Task statement:
Lines from the top of the entries down to the line with "Co-folded model of" must be set down exactly as they stand, with both ends retained.

Records to process:
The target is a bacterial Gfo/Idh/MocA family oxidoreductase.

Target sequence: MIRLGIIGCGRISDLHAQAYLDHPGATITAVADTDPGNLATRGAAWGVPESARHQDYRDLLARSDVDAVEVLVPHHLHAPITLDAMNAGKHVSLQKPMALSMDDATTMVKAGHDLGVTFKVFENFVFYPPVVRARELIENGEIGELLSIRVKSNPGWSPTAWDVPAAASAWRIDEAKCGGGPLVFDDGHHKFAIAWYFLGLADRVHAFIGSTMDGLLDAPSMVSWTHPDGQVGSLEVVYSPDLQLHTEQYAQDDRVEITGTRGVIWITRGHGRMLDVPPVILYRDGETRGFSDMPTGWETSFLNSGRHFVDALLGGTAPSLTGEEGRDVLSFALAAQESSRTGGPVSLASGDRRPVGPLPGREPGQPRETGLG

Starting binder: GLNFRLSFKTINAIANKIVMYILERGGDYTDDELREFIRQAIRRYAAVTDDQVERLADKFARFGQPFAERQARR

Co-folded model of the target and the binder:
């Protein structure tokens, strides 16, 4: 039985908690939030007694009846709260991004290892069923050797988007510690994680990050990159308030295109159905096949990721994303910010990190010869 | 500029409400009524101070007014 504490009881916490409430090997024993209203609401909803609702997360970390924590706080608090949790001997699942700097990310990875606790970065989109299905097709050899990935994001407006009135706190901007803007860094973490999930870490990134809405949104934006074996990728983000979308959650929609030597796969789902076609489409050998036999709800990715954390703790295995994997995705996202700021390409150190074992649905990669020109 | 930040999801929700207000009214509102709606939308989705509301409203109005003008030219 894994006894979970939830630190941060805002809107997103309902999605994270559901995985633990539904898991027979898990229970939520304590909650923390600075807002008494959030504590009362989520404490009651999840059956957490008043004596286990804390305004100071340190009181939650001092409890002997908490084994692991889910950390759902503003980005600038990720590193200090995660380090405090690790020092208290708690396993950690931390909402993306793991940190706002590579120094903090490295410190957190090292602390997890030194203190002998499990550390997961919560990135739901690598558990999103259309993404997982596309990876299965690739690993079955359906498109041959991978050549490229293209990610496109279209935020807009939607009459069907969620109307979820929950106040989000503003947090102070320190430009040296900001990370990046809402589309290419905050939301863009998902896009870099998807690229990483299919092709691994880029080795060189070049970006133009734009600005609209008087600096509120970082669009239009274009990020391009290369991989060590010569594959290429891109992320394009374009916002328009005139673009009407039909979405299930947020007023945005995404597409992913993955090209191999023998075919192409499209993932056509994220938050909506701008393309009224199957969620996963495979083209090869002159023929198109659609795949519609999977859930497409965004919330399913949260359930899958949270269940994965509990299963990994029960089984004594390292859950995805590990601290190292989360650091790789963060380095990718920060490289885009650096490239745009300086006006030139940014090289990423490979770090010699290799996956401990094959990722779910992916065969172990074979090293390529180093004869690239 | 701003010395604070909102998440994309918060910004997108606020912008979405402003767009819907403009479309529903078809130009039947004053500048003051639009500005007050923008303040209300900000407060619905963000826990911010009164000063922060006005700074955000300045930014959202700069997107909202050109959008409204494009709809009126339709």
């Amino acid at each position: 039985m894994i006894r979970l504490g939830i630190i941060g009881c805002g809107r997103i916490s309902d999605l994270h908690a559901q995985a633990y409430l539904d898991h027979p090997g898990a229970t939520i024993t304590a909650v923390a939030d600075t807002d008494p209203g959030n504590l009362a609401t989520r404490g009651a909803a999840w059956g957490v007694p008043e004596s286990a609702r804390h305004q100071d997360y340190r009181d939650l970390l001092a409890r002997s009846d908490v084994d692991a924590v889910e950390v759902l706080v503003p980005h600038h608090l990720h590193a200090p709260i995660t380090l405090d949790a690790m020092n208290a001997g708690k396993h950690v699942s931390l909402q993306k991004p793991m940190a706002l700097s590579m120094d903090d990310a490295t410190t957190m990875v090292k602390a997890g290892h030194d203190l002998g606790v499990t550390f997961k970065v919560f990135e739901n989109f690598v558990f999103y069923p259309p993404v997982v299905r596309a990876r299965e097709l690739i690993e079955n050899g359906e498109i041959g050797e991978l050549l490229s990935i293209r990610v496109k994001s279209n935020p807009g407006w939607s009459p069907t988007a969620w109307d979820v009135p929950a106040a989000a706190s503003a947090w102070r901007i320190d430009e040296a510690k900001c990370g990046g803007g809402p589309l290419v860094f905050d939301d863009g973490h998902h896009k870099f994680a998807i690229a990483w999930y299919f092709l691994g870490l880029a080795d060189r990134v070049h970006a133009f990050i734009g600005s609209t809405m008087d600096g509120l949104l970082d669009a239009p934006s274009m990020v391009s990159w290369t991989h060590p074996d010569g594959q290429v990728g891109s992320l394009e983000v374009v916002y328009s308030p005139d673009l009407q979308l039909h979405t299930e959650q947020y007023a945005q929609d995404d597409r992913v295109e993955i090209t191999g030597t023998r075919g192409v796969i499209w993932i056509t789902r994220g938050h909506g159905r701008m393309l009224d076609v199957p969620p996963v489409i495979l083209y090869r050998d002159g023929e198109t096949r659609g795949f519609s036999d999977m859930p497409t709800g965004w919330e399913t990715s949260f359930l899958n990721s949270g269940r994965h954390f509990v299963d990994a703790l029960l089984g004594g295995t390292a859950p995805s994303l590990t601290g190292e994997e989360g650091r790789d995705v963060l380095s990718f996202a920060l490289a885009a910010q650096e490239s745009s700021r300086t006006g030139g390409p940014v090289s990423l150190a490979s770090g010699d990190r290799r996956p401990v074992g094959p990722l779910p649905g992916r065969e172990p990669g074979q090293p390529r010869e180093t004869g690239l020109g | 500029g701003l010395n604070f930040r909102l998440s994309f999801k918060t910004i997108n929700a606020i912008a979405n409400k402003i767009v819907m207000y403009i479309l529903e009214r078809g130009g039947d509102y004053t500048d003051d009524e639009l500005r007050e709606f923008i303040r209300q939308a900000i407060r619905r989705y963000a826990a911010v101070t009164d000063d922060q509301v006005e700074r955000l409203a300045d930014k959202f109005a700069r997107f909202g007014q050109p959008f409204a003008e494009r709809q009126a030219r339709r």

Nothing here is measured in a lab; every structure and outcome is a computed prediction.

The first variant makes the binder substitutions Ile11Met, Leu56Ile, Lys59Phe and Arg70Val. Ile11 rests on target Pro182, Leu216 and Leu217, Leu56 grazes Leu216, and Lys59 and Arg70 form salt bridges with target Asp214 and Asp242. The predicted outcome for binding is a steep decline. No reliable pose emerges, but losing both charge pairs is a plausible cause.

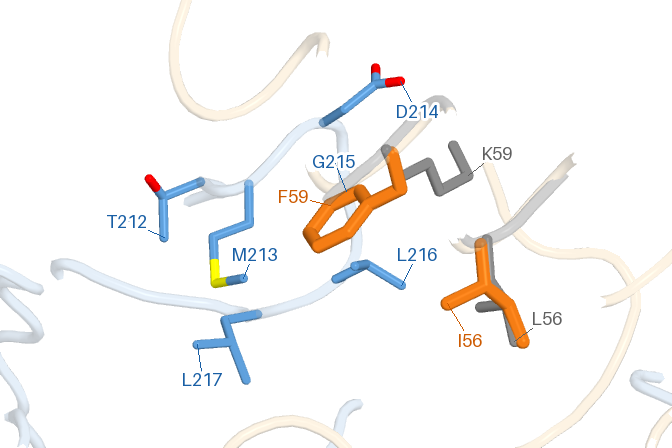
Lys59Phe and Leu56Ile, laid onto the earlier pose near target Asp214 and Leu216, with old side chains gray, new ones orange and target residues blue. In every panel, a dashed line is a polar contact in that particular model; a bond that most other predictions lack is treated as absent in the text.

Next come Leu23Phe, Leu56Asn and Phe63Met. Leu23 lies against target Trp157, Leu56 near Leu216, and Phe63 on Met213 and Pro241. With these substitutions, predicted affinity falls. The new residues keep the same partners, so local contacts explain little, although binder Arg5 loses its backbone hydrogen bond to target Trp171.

Final answer:
The target is a bacterial Gfo/Idh/MocA family oxidoreductase.

Target sequence: MIRLGIIGCGRISDLHAQAYLDHPGATITAVADTDPGNLATRGAAWGVPESARHQDYRDLLARSDVDAVEVLVPHHLHAPITLDAMNAGKHVSLQKPMALSMDDATTMVKAGHDLGVTFKVFENFVFYPPVVRARELIENGEIGELLSIRVKSNPGWSPTAWDVPAAASAWRIDEAKCGGGPLVFDDGHHKFAIAWYFLGLADRVHAFIGSTMDGLLDAPSMVSWTHPDGQVGSLEVVYSPDLQLHTEQYAQDDRVEITGTRGVIWITRGHGRMLDVPPVILYRDGETRGFSDMPTGWETSFLNSGRHFVDALLGGTAPSLTGEEGRDVLSFALAAQESSRTGGPVSLASGDRRPVGPLPGREPGQPRETGLG

Starting binder: GLNFRLSFKTINAIANKIVMYILERGGDYTDDELREFIRQAIRRYAAVTDDQVERLADKFARFGQPFAERQARR

Co-folded model of the target and the binder:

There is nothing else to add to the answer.